Au Canada, une famille dépensera en moyenne entre 600$ et 750$ par enfant pour la rentrée scolaire 2026. Un montant qui demeure stable par rapport à 2025, selon une étude de Caddle, réalisée en partenariat avec le Conseil canadien du commerce de détail (CCCD) en 2025 et répétée cette année.
L’étude a été menée à l’échelle canadienne auprès d’un échantillon de près 1 400 parents.
«La fourchette de 600 $ à 750 $ par enfant peut sembler élevée puisqu’elle englobe l’ensemble des dépenses associées à la rentrée, notamment certains appareils électroniques pouvant être nécessaires, indique Francis Mailly, vice-président des affaires publiques au CCCD.
Cette donnée constituant une moyenne, les dépenses peuvent par ailleurs varier de façon significative selon l’âge de l’enfant, ses besoins, la région et les choix des familles.
Le CCCD ne peut toutefois confirmer ou infirmer si nous observons actuellement une hausse du coût des articles scolaires, les prix relevant des décisions commerciales propres à chaque détaillant.
«Cela dit, les articles scolaires ne sont évidemment pas à l’abri des pressions qui touchent l’ensemble du commerce de détail», précise M. Mailly.
Chasse aux aubaines
Selon l’étude Magasinage de la rentrée – Intentions d’achat en vue de la rentrée 2026 effectuée en avril, le prix demeure le principal facteur dans le choix du détaillant.
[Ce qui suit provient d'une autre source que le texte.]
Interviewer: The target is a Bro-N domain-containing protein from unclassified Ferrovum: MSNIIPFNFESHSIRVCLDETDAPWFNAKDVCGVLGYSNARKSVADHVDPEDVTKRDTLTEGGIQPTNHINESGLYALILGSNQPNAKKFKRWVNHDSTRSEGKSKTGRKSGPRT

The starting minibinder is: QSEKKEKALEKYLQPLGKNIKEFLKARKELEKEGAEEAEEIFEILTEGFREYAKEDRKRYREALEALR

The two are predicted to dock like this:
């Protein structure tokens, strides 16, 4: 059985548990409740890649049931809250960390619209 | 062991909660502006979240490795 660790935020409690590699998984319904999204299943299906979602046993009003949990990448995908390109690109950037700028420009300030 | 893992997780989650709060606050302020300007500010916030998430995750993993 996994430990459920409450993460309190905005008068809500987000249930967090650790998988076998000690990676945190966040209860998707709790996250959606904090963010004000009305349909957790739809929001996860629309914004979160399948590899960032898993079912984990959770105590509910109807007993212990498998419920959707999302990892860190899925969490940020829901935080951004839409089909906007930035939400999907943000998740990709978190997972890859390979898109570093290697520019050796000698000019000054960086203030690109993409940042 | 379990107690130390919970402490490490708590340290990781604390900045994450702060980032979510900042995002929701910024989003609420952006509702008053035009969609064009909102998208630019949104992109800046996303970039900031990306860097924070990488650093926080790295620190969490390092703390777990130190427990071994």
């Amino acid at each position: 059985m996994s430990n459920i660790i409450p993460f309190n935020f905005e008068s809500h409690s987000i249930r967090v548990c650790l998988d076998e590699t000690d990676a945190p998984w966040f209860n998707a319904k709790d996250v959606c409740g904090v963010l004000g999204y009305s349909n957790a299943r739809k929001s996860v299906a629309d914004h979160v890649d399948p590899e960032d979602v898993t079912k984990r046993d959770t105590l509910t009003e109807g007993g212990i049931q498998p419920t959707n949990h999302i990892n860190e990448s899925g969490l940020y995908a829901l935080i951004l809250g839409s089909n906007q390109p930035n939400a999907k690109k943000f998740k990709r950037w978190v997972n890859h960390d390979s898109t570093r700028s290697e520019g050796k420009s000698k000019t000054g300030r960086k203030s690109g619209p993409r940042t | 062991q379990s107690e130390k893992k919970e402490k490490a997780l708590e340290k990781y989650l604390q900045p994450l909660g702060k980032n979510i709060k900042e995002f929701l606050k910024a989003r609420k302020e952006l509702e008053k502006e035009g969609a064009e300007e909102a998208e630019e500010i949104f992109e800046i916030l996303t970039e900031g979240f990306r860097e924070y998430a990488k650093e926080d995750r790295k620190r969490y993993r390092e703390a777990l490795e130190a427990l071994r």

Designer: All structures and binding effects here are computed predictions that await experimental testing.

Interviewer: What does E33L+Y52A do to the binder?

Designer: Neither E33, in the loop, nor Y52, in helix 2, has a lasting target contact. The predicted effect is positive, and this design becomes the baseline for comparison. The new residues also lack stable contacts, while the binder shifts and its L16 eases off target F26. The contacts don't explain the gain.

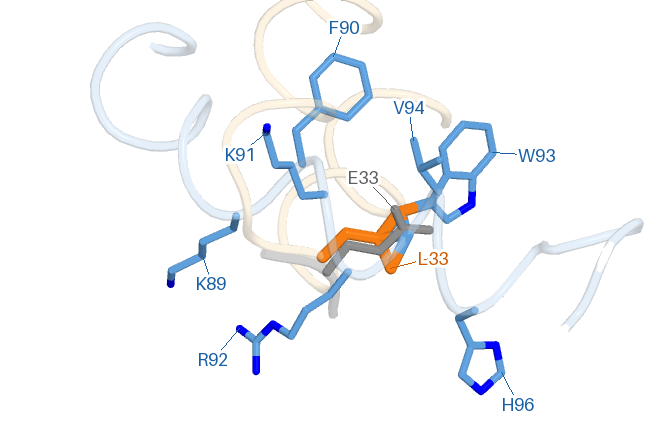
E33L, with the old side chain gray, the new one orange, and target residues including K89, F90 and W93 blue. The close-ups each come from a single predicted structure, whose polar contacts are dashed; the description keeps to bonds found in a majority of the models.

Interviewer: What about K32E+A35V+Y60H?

Une part de 85% de parents cherchent activement les aubaines, ce qui fait des grandes surfaces un fréquent point de départ.
La très grande majorité des parents, soit 91%, ont l’impression qu’il en coûte plus cher pour se procurer des articles scolaires.
Est-ce que l’IA peut donner un coup de main dans cette chasse aux aubaines? «44 % des parents utilisent déjà un outil assisté par l’IA – ou expriment un intérêt pour un tel outil – afin d’établir des listes de courses, de trouver les meilleurs prix, de comparer des produits ou d’obtenir des recommandations de magasins locaux», indique l’étude de Caddle.
Le commerce en ligne est néanmoins loin de s’imposer : 99% des répondants ont affirmé aller en magasin pour l’ensemble de leurs achats. Les courses de la rentrée se prévoient tôt, et seulement 19% des personnes sondées prévoyaient une seule séance de magasinage.
«Les acheteurs qui éprouvent du stress ou de l’enthousiasme sont plus sensibles aux critiques qu’ils lisent et plus susceptibles de changer de marque après en avoir pris connaissance», révèle aussi l’étude.